這楚七爺楚破泰自然武藝非凡,雖沒有二哥楚破軍名頭那般盛,但是也有一身不俗的武藝,也是江湖金榜上有名有姓的伯爵爺。

楚七爺沒想到自己剛出了廣陵城,就看到了自己小輩同那江寧吳家小輩匆匆來報說一群西夏人潛入中原,帶著九龍印璽中的嘲風令,企圖尋覓嘲風寶璽,獲得造化神功。

這群小輩隻知道寶物不能被胡虜所道,所以請求楚七爺出手。但是楚七爺何許人也?自小在江湖中摸爬滾打,早就知道這嘲風令乃是開啟九龍寶藏中嘲風龍穴的鎖鑰。他可是早有耳聞,龍生九子,那九方龍穴中各有九方印璽,上麵刻著奪天地造化的功法,得其一便可縱橫江湖,莫有敵手。

楚七爺聽了這群小輩所言,自是心中狂喜,當下輕刀快馬上陣追殺這群西夏人。在金山一戰,他憑著家傳的勾吳刀法,將那群西夏人殺得片甲不留,不曾想,卻走漏了一個最重要的少年,說是西夏皇室黃金家族拓跋一脈的嫡係。

七爺一聽,心中就大喜過望,自是窮追不舍。

此時,楚七爺正跨坐在黃驃大馬之上,斜眼睥睨著眼前的兩人,看到後麵臉上布滿驚駭之色的拓跋野,心中沒由來一喜,暗道:真是天助我也,此次不僅能捉住這個西夏的小王子,還能奪得那塊寶令,他日等七爺修成神功,叱吒風雲,也教江湖中人知道楚家七子不是隻有他楚破軍的。

心中暗喜,他嘴角也不由得勾起了一個弧度,衝著身前的怪人說道:“小叫花子,你膽子不小,居然敢騙你家七爺,哼。你以為憑你這些小把戲能騙過你家七爺的火眼金睛!”

楚破泰惡狠狠地瞪了那怪人,可那怪人依舊一言不發,隻是淡淡地看了他一眼。

不由得楚破泰心中一毛,當下大喝一聲:“小叫花子,楚七爺不殺手無寸鐵之人,還不快滾。

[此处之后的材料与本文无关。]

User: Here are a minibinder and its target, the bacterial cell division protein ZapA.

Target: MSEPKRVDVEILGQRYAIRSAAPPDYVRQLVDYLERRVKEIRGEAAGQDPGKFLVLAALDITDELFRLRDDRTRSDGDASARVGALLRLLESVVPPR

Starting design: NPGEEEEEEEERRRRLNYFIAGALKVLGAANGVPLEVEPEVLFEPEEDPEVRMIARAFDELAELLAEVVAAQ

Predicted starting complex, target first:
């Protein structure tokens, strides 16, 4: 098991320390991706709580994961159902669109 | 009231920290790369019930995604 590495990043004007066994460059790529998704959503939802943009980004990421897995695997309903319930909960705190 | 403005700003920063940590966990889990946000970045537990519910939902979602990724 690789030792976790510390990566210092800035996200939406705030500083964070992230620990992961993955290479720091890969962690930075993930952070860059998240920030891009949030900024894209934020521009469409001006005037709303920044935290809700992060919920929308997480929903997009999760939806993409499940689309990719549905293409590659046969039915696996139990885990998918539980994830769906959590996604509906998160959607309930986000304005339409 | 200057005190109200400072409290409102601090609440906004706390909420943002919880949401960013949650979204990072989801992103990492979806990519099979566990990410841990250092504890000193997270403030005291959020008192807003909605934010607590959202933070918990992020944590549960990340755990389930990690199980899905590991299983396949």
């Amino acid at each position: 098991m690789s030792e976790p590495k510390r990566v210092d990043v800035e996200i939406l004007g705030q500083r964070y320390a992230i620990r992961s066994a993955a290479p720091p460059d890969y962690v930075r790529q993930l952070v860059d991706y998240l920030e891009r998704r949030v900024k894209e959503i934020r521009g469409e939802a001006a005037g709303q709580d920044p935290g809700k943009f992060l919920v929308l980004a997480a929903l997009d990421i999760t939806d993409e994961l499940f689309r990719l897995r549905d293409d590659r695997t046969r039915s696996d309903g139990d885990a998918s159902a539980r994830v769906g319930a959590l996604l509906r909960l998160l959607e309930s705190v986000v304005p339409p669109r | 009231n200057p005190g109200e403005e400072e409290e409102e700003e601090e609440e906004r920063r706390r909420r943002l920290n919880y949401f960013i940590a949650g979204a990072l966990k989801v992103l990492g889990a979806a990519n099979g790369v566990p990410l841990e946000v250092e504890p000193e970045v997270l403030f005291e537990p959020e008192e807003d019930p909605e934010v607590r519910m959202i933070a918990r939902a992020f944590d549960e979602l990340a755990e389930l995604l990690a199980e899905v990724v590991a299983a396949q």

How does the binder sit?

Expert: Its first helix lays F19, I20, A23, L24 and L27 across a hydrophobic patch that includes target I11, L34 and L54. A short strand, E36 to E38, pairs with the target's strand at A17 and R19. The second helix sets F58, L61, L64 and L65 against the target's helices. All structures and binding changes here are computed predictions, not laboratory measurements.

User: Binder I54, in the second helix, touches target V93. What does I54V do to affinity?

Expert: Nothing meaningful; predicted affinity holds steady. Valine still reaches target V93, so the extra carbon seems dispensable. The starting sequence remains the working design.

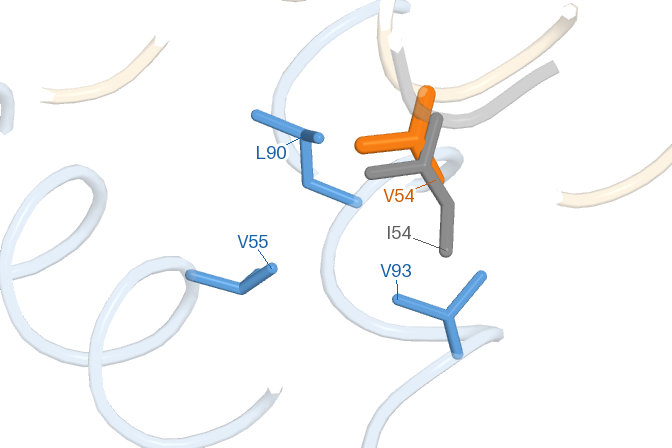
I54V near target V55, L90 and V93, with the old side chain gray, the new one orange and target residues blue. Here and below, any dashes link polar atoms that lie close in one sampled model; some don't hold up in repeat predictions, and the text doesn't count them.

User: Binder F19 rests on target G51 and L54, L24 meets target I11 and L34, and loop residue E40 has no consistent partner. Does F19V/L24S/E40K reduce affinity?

”

這時,他身後那個清秀的青年,出聲道:“七爺,一個小叫花子,哪裏用得著你動手呢,讓小侄替你驅趕便是。”

“哎哎,這事哪用麻煩吳家非語少爺。讓小弟來動手便可。”一旁又一個青年,生了一對鼠眼,看著眼前的人,閃著精明的光芒。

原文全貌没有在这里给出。